Kaçırılan Türk gazetecinin video görüntüsünü herhalde seyretmişsinizdir. Güya itirafta bulunuyor.
O rezil videoya mı inanacaktık
DÜN bir kadın arkadaşım arıyor.
Dünyada olup biteni
iyi izleyen, duyarlılığını hiçbir ideolojiye emanet etmemiş,
sadece insani duyguların emrine amade kılmış bir kadın.
“Suriye’de kaybolan Türk gazeteci Cüneyt Ünal’ın videosunu
seyrettin mi” diye soruyor.
Kalp kalbe karşı, insanın içindeki insani duygular da birbirine
karşı.
“Şu an ben de onu düşünüyordum” diyorum.
HER İKİ TARAF DA VAHŞETİNİ VİDEOYLA DÜNYAYA YAYIYOR
Kaçırılan Türk gazetecinin video görüntüsünü herhalde
seyretmişsinizdir.
Güya itirafta bulunuyor.
Nasıl itirafsa, telaffuz ettiği isimleri doğru dürüst
sökemiyor.
İkide bir kameranın arkasındaki zorbalara bakıp, korkuyla, doğru
yapıp yapmadığını kontrol ediyor.
Gözlerden bir itirafçının rahatlaması değil, ağzına tıkılan bazı
sözleri zorla söylemenin tedirginliği açık seçik okunuyor.
Allah benzetmesin, karşımızda Irak savaşında kamera karşısına
getirilip zorla itirafta bulundurulduktan sonra kafası kesilen bir
insanın hayaleti oturuyor.
O görüntüleri yayınlatan kafa sanıyor ki, kendi davasına hizmet
ediyor.
Bilmiyor ki, bizi, bizleri tiksindiriyor, kendinden nefret
ettiriyor.
Sadece kendinden değil, bütün Ortadoğu’dan tiksindiriyor.
Kimdir bir gazeteciye bu mezalimi yapanlar?
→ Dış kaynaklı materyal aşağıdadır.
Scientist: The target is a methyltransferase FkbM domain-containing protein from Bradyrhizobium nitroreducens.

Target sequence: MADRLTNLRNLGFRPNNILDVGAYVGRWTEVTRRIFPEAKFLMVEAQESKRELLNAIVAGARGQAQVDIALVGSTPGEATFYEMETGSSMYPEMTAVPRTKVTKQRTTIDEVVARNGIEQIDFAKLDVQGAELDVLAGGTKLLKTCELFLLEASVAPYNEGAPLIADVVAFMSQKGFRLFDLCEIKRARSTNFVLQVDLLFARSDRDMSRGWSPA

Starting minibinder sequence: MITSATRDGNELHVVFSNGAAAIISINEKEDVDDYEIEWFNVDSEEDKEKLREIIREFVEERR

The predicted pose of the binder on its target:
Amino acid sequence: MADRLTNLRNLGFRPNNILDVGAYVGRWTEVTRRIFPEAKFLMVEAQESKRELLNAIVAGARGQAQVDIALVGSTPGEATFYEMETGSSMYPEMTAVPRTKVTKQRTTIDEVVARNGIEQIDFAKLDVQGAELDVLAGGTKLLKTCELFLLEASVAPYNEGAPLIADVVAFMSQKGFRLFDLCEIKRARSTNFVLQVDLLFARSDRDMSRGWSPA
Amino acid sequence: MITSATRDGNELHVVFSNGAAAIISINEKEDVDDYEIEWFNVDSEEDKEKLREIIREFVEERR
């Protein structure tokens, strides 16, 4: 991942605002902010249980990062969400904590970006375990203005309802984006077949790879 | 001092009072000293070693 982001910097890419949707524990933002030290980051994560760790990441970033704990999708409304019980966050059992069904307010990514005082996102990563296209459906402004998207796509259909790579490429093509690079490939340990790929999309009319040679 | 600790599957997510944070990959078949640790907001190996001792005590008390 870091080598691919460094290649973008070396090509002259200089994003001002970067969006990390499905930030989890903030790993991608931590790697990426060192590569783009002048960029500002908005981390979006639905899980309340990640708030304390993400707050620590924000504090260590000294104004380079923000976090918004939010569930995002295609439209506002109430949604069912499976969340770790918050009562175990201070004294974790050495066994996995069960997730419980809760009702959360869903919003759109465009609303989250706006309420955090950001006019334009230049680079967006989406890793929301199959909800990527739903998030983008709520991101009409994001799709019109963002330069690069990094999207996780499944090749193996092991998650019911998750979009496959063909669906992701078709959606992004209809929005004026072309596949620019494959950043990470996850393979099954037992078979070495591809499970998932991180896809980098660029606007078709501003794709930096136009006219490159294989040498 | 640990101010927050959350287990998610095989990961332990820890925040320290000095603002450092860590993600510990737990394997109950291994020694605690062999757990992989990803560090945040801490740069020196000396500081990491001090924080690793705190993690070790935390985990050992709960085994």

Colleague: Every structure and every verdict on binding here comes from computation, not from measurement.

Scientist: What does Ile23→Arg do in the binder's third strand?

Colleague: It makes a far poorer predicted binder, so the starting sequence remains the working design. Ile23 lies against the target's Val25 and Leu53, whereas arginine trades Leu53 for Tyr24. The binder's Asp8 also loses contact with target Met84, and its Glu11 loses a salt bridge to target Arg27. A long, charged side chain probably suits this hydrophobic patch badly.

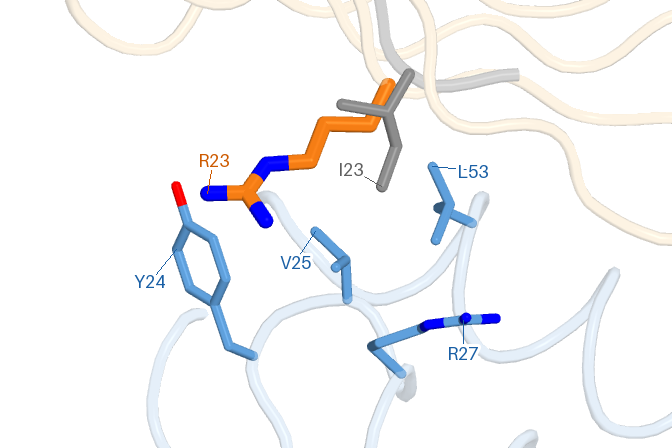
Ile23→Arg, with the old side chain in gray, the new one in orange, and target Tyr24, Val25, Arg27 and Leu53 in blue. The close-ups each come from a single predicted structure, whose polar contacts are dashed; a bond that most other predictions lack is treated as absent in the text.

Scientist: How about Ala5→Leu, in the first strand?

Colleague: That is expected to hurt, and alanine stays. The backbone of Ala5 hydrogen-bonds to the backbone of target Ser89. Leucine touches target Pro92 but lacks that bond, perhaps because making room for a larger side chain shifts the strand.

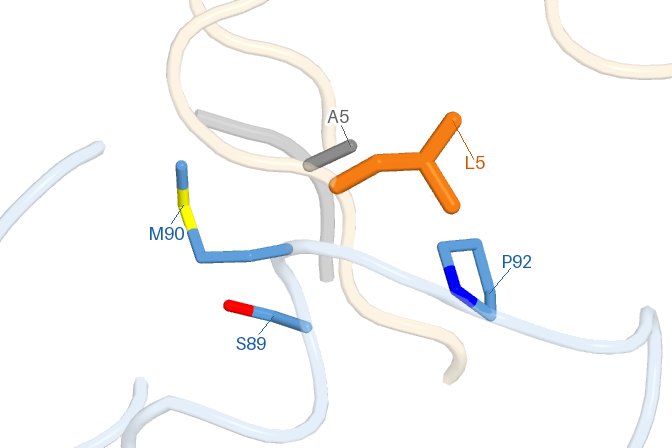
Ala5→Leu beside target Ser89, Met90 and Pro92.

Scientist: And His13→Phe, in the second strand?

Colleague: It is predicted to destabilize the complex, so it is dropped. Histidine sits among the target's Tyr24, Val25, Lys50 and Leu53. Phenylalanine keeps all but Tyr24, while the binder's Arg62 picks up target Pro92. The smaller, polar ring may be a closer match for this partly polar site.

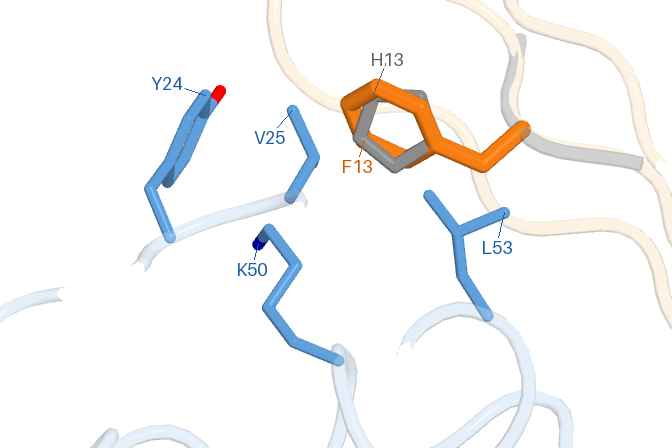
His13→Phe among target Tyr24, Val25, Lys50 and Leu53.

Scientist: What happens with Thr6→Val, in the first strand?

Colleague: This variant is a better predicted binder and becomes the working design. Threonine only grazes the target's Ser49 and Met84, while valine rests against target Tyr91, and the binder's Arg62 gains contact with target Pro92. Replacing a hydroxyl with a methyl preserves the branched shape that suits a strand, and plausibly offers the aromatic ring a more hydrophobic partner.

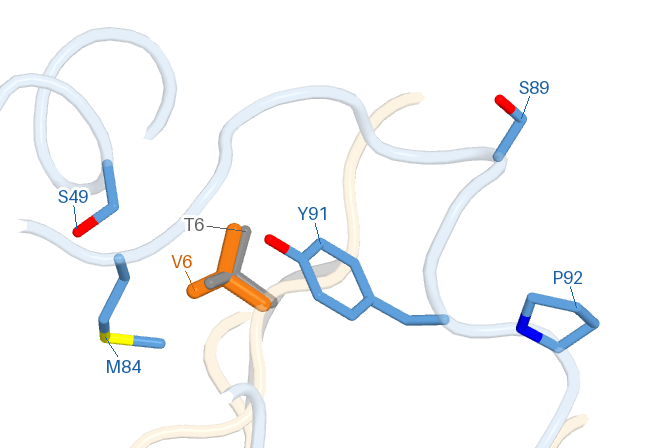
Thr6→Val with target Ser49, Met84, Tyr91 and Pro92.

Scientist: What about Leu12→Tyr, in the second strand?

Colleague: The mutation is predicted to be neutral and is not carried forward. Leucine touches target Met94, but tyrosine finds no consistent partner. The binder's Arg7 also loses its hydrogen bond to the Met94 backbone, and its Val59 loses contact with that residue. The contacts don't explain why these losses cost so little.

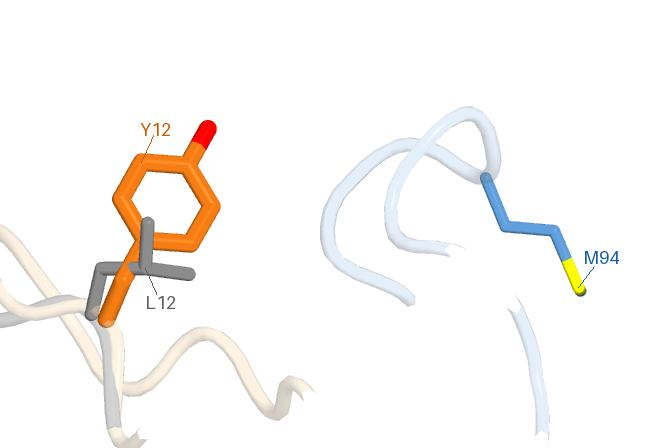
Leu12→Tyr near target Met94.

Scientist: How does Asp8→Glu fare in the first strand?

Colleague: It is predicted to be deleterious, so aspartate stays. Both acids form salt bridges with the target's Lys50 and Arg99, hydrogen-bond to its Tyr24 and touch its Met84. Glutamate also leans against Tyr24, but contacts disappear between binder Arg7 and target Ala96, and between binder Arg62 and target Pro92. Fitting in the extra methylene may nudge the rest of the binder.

Dün, insanları damlardan fırlatıp atan güya “Özgür Suriye
Ordusu”nun meczuplarıydı.
Ya bunlar?
Bunlar da güya “Suriye devleti”nin adamları.
Al birini, vur ötekine...
SURİYE DEVLET BAŞKANI’NA BURADAN SESLENİYORUM
Biri yakaladığı postane memurunu damdan atıp katlediyor, bir
duvarın önünde yaka paça linç ediyor.
Öteki de, yakaladığı bir Türk gazetecisine bu insanlık dışı
muameleyi reva görüyor.
Geçmişte iki defa konuşma fırsatı edindiğim Suriye Devlet Başkanı
Beşar Esad’a seslenmek isterim.
Bunlar iyi yollar değildir. O meslektaşımızın başına bir şey
gelirse, hepimiz karşınızda olacağız.